╭──

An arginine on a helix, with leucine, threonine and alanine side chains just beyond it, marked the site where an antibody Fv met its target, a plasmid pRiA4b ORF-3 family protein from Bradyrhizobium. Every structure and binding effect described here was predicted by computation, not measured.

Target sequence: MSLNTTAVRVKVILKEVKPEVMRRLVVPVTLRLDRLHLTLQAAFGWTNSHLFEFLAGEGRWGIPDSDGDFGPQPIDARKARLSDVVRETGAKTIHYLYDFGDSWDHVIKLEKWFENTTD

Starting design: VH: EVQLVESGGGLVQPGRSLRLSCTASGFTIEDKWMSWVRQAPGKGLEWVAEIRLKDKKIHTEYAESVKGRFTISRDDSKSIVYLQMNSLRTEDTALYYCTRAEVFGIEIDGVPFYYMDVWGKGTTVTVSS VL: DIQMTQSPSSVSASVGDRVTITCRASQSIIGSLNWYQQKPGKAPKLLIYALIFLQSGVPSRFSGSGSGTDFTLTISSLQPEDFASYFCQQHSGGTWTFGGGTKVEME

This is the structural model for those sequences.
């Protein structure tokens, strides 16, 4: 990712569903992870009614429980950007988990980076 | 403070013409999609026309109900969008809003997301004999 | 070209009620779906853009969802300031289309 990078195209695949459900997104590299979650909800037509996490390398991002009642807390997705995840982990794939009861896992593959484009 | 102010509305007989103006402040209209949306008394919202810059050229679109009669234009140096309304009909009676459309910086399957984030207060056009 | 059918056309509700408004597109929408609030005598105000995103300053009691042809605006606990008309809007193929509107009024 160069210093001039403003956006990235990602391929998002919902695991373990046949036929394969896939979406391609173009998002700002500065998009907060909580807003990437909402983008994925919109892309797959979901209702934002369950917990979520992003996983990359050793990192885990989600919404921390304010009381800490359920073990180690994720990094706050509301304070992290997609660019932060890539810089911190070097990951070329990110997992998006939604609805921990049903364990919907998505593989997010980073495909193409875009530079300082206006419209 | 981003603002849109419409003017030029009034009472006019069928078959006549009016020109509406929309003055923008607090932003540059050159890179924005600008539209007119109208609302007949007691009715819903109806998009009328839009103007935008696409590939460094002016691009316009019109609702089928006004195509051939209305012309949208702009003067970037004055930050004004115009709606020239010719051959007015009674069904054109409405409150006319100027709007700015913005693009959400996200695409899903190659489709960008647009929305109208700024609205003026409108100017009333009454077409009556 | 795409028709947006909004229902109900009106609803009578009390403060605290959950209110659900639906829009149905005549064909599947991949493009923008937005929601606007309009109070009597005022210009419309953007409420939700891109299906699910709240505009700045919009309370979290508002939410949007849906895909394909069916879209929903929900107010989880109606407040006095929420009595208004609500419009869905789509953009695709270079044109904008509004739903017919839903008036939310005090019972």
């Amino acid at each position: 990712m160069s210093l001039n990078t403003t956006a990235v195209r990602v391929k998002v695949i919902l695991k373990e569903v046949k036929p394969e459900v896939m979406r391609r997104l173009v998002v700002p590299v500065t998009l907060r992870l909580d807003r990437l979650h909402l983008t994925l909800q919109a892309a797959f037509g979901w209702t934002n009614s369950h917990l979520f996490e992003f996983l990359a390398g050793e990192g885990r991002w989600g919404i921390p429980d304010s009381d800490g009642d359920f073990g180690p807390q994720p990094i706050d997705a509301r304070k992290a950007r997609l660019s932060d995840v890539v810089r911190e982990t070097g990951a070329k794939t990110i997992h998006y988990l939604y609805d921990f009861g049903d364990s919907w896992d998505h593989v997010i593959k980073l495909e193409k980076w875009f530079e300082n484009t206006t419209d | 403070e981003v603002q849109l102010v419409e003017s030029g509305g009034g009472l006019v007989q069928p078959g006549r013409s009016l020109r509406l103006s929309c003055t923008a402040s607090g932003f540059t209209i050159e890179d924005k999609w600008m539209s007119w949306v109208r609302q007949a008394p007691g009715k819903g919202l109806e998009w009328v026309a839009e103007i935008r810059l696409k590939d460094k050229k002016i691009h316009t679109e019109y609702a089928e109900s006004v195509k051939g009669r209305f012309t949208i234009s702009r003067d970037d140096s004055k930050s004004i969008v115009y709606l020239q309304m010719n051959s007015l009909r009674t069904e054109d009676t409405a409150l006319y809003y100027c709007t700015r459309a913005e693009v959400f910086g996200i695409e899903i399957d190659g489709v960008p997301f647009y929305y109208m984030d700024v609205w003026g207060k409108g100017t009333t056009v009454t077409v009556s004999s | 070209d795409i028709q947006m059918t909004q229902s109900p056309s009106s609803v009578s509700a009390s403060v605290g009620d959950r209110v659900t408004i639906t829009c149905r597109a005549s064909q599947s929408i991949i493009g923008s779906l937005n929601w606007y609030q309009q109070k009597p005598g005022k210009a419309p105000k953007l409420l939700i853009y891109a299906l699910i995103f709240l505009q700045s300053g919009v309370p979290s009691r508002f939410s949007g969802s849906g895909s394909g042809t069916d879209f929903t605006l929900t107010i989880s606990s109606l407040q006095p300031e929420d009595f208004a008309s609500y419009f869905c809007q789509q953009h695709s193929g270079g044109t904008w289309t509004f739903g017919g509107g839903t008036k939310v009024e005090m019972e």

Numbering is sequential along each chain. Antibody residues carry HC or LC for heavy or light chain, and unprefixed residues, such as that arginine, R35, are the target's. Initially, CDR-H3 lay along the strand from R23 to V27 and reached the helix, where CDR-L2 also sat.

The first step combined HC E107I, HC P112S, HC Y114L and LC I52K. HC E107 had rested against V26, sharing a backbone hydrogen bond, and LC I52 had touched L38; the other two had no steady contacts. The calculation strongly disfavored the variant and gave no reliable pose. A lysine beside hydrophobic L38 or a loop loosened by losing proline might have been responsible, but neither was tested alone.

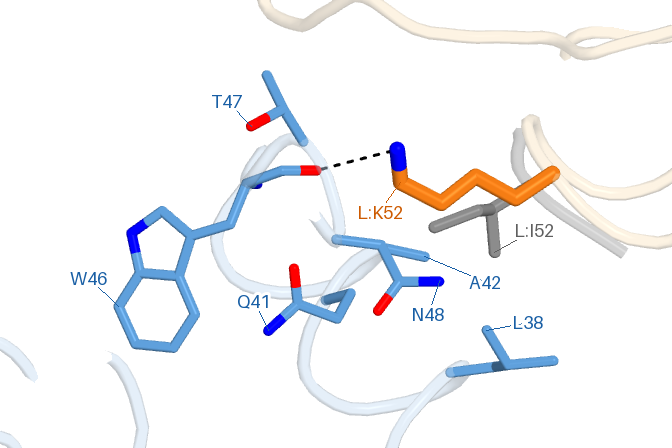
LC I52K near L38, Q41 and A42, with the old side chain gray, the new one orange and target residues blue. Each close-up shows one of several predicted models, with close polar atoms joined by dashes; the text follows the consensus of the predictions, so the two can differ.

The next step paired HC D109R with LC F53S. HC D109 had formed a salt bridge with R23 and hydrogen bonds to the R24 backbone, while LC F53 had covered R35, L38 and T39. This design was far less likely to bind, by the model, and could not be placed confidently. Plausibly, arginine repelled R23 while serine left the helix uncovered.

╰──

* Work required *
Only the number should be given: how many lines in the entries above contain the string "from"?

* Your response *
2